In the data, find the word "from" and copy out every line that has it.

[Data records Boundary: Start]

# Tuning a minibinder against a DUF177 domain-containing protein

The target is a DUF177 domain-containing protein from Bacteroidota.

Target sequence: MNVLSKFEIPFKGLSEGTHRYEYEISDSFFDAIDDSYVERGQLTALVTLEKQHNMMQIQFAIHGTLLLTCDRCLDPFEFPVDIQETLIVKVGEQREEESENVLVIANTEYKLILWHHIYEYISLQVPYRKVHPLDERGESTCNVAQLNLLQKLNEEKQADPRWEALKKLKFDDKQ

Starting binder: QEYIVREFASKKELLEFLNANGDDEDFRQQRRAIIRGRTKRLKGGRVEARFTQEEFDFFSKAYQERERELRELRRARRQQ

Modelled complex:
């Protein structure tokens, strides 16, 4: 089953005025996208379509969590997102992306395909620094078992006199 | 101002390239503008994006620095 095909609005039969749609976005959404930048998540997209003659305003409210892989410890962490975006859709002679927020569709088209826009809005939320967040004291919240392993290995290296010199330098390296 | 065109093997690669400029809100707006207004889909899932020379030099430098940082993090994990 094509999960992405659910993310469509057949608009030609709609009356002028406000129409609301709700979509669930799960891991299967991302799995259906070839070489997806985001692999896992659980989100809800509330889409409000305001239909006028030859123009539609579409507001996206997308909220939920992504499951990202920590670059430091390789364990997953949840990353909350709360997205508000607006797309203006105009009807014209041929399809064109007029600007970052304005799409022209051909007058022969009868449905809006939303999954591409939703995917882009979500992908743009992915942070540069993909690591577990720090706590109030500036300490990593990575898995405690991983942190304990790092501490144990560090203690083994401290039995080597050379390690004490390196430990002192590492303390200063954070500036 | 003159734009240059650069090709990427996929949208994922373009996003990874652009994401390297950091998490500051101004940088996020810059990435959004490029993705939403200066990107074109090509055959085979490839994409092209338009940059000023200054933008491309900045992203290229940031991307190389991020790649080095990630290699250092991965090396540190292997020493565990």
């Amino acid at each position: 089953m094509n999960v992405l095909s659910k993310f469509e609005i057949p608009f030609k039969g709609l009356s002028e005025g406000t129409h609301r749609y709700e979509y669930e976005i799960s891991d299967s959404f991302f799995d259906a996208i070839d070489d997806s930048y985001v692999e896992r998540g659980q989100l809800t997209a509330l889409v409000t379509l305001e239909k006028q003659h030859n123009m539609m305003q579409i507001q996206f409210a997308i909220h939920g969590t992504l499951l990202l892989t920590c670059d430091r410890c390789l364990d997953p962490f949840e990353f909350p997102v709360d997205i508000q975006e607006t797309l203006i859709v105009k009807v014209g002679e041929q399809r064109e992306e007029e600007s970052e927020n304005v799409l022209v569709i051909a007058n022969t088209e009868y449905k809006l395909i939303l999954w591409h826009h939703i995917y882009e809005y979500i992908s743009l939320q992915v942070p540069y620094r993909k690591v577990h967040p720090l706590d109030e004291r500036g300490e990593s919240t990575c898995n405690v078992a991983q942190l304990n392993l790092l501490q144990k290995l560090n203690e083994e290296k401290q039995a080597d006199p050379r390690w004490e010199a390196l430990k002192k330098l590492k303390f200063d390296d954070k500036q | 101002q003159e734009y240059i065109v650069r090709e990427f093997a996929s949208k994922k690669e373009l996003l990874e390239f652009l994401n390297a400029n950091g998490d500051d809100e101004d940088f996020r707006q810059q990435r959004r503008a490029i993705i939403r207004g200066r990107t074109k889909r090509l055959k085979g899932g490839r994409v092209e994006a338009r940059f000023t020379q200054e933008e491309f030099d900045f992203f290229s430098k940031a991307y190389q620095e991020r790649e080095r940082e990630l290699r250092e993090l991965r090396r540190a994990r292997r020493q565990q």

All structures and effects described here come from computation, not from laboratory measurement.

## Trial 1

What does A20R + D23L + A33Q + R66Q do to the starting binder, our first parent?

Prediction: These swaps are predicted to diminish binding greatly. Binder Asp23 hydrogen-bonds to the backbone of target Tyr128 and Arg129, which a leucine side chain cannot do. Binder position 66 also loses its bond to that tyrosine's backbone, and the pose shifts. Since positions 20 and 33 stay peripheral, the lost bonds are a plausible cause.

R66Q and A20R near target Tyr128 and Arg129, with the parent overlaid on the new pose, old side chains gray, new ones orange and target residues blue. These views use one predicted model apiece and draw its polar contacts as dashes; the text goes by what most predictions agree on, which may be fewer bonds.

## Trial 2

[Data records Boundary: End]

— Written reply —
The target is a DUF177 domain-containing protein from Bacteroidota.
All structures and effects described here come from computation, not from laboratory measurement.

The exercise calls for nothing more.